The reality of carbon credit management in agriculture has brought to light challenges for cattle farmers seeking to profit from the scheme while helping the country meet emission targets and increase farm efficiency.
The federal Primary Industries Climate Challenges Centre (PICCC) has launched Greenhouse Accounting Framework (GAF) tools, which are calculators designed for specific farming commodities.
Farmers can use the GAF tools to calculate their greenhouse gas emissions for their own production as well as for carbon sequestering in soil and trees.
Agronomist and carbon farming expert Cam Nicholson spoke to more than 30 livestock farmers at Avenel on Wednesday, November 14 about the opportunities and limitations of carbon farming.
Mr Nicholson said calculation processes were still being developed and farmers will soon realise carbon calculators have limitations.
“First of all, they’ve come from a national set of calculations, the only data that the government has, and it was collected seasonally for livestock and not monthly,” he said.
“So, just taking that calculator and dumping it at the farm level, you look at it and say for example ‘I don't have cows like that’.
“Genetically we know there's a big difference in the methane that individual cattle produce and your numbers can change more frequently.
“Unfortunately you can't reflect those nuances in the tool, yet.
“And I really stress the ‘yet’ bit.”
Mr Nicholson said carbon projects also involved using trees and soil for carbon sequestration so farmers could gain carbon credits.
He drew attention to the efforts of larger Australian companies to reduce emissions, such as malt producer Malteurop and dairy giant Fonterra Australia both committing to 30 per cent reductions by 2030, and Tongala meat processor Greenham reaching a carbon output lower than the national standard.
Pressure from shareholders and investors has driven these companies to seek a lower footprint along their supply chains, preferring to buy from farmers with good carbon practices.
Mr Nicholson said other limitations to the GAF included not yet recognising retrospective tree planting, the need for detailed record keeping and exclusion of biodiversity efforts.

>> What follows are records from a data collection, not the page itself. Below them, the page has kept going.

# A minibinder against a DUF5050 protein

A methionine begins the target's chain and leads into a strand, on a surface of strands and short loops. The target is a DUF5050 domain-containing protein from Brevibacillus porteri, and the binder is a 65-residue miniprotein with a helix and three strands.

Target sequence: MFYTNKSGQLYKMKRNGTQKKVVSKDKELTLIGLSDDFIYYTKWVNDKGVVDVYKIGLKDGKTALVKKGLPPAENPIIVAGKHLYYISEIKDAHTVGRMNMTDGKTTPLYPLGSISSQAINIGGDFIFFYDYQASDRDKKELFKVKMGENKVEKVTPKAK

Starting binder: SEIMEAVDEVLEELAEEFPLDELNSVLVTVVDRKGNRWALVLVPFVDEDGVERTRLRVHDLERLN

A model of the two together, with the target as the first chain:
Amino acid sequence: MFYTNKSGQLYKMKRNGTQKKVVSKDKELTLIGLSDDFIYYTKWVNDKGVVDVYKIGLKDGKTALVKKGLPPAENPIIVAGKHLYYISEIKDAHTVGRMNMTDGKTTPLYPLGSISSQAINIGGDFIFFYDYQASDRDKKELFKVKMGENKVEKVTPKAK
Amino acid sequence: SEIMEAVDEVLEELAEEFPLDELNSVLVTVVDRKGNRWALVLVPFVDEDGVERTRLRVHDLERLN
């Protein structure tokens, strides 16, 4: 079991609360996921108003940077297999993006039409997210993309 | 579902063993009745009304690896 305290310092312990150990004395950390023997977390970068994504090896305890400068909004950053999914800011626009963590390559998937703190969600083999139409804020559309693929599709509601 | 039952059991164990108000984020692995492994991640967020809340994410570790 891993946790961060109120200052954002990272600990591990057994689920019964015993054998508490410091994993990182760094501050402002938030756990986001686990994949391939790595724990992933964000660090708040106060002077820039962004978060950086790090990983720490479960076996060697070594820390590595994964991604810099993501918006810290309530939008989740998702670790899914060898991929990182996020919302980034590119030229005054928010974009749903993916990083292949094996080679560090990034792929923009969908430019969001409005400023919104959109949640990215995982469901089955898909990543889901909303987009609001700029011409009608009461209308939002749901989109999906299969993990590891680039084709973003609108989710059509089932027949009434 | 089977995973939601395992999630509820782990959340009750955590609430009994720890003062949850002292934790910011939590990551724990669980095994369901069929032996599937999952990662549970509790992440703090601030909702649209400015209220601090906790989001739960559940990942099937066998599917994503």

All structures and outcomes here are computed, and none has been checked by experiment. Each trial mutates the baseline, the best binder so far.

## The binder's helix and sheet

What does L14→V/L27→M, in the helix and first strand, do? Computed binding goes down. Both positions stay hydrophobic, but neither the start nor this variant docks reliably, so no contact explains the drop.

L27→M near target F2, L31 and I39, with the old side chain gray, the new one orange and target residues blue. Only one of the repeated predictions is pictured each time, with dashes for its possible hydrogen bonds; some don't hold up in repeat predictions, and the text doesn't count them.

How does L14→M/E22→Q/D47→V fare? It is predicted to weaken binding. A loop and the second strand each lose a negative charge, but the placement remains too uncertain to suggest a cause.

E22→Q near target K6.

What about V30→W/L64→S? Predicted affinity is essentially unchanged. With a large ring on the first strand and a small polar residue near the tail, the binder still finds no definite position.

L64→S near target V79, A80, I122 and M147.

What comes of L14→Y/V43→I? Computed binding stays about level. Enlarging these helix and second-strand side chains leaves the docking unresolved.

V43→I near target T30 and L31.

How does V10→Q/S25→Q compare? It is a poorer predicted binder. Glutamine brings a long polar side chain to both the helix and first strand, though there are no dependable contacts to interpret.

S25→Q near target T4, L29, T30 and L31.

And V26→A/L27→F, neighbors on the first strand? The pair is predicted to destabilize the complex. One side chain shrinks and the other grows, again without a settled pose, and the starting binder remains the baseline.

“Another current exclusion is that if you make your own hay, you will get pinged for the fuel you use, but not if you use a contractor,” he said.
“But the message for this is that it is still evolving; don’t get despondent about the numbers coming out.”
Mr Nicholson said he wanted farmers to have a sense of excitement at the opportunities available with new management ‘tools’ coming onto the market.
“I hate people thinking they have got to wait for the new set of tools before they do anything,” he said.
“What we're expecting is for people to be doing a good job with the GAF tools they currently have available, because it is good for more efficient productivity anyway.
“If you can ask ‘am I doing the best I can with the current tools that I’ve got?’ then that's where you should be.”
The role of the GAF tools
- Align with the National Greenhouse Gas Inventory to predict the magnitude and sources of gases emitted from a farm and any product at the farm gate.
- Include three emission levels:
Scope 1 (e.g. methane and nitrous oxide)
Scope 2 (e.g. electricity)
Scope 3 (pre-farm emissions e.g. urea)
- Quarterly updates of the calculators allow policy makers, markets and the public to understand how Australia is tracking against its emission targets.